Miami-based home builder Lennar Corp. has maintained it was capable of paying much more for a controlling stake in cash-poor Dallas Real Estate firm Vista Properties Inc. than the already accepted $945 million bid from Centex Corp but said that “unfair” conditions contained in the pact thwarted other offers. One of the conditions included a provision that ends consideration of an outside bid of Centex agrees to top it by $1 million. Centex, a Dallas homebuilder, and Lennar have been engaged in a bidding war for Vista for over a month now. Last December, Centex offered $85 million. Six months later, Lennar come forth with a $5 million bid. Centex then brought in a $94.5 million bid. Then last week, Vista gave noteholders and shareholders a prepackaged bankruptcy plan that included selling 49% of Vista to Centex which already owns a 4% stake.

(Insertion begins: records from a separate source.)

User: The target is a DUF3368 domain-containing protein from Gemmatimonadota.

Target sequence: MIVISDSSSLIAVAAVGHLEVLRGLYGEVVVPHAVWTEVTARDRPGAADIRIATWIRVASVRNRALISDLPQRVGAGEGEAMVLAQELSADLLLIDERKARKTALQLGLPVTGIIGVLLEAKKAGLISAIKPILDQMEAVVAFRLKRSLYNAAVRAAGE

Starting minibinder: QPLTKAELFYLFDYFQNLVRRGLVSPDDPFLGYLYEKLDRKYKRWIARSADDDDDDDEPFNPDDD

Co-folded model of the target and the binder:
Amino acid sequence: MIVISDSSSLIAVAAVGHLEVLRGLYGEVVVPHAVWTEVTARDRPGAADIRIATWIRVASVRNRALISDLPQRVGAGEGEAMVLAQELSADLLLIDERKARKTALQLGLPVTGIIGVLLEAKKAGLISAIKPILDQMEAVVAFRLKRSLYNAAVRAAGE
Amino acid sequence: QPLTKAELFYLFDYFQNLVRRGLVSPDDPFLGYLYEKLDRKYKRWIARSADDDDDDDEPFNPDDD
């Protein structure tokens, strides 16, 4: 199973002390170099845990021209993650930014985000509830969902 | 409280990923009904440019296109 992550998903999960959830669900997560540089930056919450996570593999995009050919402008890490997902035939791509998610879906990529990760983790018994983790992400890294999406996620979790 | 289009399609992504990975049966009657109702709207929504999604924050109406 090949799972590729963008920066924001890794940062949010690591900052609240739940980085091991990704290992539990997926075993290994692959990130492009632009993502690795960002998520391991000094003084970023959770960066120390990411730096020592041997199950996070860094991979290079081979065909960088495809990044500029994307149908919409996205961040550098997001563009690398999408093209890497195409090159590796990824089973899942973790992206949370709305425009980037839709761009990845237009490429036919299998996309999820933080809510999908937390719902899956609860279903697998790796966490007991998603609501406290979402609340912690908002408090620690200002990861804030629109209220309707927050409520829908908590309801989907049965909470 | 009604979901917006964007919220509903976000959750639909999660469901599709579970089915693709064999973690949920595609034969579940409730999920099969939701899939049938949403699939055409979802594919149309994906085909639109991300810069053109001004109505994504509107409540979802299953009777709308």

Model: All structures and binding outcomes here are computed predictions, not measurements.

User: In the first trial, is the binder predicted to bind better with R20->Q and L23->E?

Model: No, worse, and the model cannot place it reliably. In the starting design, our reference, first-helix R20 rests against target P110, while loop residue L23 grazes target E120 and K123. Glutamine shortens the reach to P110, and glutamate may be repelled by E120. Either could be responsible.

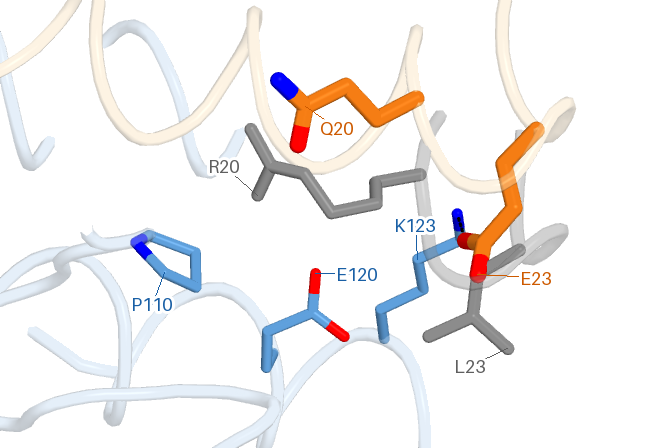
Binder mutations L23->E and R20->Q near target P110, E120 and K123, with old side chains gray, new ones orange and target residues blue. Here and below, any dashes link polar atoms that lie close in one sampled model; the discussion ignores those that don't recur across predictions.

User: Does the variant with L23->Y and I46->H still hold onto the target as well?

Slovakia says it cancelled the country’s privatization campaign because it was only benefiting investment funds and foreigners

Slovakia’s leaders maintain they squelched the country’s mass-coupon privatization campaign because it was lining the wallets of investment funds and foreigners while stealing from the average Slovak. Privatization began in 1991 when shares in more than 500 large state companies were turned over to private hands. But the campaign fizzled after Prime Minister Vladimir Meciar led the country to its 1993 separation from the Czechs who have since ended their own second wave of privitizations. The action two weeks ago by a parliamentary vote is one of the most remarkable changes in direction thus far by any of Europe’s post-communist countries. In spite of considerable political turmoil, the government had promised a coupon privatization to distribute shares in the literally hundreds of companies which remained in state hands. However, in June, that was nixed when Meciar announced he would scrap the coupon method in favor of a new plan. Instead, citizens would receive five-year bonds with a nominal value of 10,000 korunas. While the bond would yield 10% interest a year, it would not be redeemable until 2001. At that point, people could utilize the bonds to help finance government-owned flats or to purchase shares in the companies where they are employed. The government says it will sell controlling stakes in as many as 120 companies with a book value of 100 billion korunas. The will be a number of stars among them including the country’s largest construction company, Hydrostav and dozens of hotels and spas. The state officials don’t conceal their motive for the new plan — mainly to thwart the investment funds which arose during the first wave and collected over 60% of all the tradable shares.